Celui-ci vient le premier en discussion. Personne ne contestera qu’il y ait des âmes vertueuses et d’autres, vicieuses. Expliquera-t-on cette différence en disant que dans une âme, qui est déjà accord, la vertu constitue un supplément d’accord et le vice, un défaut de supplément d’accord ? Mais l’une serait alors moins complètement accord que l’autre, de sorte qu’un accord pourrait être inférieur à ce qu’il est spécifiquement, au lieu d’être toujours égal à lui-même. Or ce n’est pas ce dont on est convenu : en s’y tenant, on devrait au contraire nier toute supériorité de vice ou de vertu dans les âmes ; bien plus, aucune âme d’aucun vivant absolument ne pourrait être mauvaise, car toute âme, étant pareillement âme, devrait être pareillement accord (93 b-94 b)[1].

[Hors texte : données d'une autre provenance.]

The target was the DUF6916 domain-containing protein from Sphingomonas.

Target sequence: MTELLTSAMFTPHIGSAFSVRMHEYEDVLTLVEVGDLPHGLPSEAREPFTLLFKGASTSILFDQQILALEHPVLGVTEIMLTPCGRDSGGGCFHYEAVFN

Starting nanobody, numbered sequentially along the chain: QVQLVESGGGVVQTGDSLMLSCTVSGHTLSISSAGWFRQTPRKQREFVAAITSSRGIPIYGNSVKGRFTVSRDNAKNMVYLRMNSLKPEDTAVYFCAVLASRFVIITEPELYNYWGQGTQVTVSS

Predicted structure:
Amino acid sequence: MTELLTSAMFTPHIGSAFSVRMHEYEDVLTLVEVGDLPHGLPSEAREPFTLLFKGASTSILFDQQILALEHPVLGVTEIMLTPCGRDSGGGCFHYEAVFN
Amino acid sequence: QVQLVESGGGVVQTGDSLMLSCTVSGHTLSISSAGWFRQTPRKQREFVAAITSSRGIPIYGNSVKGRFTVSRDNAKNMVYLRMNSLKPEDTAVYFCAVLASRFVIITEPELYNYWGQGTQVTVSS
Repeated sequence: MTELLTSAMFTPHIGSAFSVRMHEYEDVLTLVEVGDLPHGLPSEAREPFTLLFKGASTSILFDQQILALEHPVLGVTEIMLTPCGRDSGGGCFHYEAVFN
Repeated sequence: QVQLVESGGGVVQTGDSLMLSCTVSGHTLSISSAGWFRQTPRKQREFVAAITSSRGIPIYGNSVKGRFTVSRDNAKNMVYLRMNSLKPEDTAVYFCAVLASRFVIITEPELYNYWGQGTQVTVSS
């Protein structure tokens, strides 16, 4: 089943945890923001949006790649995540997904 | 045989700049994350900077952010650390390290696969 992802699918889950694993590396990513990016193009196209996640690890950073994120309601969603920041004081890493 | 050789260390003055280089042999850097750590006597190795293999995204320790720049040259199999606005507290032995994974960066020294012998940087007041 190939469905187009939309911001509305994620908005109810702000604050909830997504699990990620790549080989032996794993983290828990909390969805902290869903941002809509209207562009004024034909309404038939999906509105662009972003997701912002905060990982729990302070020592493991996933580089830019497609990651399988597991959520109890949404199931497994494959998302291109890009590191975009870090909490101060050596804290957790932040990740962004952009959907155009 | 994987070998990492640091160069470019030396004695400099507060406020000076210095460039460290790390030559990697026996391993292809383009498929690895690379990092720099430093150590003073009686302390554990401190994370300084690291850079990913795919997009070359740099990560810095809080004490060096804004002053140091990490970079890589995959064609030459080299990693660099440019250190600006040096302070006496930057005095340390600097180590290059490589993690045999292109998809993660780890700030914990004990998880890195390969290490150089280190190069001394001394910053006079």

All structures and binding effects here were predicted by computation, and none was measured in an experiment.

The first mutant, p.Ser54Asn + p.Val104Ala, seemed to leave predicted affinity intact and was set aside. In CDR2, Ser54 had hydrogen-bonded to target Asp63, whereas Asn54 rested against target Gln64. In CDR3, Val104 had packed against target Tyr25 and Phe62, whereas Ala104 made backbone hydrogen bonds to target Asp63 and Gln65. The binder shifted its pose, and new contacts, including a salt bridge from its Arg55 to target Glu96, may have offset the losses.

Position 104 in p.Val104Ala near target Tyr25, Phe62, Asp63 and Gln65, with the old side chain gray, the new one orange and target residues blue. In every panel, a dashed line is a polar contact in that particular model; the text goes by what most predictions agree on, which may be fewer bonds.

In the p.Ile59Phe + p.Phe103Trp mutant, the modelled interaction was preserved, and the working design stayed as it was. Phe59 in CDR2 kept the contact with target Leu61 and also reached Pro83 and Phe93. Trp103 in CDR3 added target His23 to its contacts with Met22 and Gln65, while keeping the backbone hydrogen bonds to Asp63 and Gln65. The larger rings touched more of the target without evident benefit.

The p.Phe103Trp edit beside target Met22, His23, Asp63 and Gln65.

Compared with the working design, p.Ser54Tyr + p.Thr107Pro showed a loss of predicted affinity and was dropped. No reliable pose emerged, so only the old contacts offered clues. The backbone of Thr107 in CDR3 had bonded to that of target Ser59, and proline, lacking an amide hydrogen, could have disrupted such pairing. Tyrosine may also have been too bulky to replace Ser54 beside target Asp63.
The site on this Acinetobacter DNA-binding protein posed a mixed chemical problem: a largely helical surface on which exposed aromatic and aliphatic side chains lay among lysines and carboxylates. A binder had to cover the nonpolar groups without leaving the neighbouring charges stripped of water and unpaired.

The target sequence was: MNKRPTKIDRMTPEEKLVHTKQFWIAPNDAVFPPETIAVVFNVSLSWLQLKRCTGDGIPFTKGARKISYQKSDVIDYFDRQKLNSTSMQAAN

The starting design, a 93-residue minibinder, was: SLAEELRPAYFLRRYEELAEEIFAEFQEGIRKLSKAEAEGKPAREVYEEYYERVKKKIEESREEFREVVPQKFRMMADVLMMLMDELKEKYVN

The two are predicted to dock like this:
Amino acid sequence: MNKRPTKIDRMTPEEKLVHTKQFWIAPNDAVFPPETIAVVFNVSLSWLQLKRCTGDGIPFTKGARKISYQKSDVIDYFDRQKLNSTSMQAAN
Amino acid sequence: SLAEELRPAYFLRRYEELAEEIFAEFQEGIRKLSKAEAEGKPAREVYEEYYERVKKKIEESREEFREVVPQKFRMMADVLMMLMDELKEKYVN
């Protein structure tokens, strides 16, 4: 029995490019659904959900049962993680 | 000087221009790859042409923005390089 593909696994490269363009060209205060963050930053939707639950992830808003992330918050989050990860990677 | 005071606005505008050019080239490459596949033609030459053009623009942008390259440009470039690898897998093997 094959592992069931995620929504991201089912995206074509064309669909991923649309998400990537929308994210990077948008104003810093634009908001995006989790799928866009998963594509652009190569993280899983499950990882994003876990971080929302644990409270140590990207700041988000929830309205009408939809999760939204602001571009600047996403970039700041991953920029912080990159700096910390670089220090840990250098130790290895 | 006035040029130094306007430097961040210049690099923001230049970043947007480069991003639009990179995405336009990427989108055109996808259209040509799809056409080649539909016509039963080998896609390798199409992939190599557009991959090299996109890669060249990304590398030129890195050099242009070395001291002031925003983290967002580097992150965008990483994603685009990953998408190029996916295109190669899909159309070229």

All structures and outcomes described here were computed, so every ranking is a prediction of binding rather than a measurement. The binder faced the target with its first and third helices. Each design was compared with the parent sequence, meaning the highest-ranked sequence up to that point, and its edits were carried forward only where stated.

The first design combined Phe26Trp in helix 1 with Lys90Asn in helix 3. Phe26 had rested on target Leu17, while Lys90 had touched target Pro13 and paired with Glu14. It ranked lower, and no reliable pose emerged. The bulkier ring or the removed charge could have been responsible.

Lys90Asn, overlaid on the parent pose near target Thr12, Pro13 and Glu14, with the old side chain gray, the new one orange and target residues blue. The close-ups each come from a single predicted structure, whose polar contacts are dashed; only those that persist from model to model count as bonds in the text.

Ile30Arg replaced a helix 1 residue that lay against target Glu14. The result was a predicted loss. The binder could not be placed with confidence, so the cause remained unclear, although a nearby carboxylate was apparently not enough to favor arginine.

On envisage ensuite la première proposition. Dans l’ensemble du composé humain, il est certain que l’autorité

  1. Plusieurs auteurs, et notamment Philopon dans son commentaire du De anima, attestent qu’Aristote avait utilisé cette argumentation dans un dialogue de sa jeunesse, Eudème ou De l’âme (tous les textes sont réunis dans le fr. 41 de Rose ; voir surtout 1482 b, 42-44, 1483 a, 5-18). Tandis que accord et désaccord, disait-il, sont deux contraires, l’âme n’a pas de contraire. D’autre part l’accord fait la santé, la force ou la beauté ; mais ce sont là des modalités de l’âme, non ce qui en constitue la nature.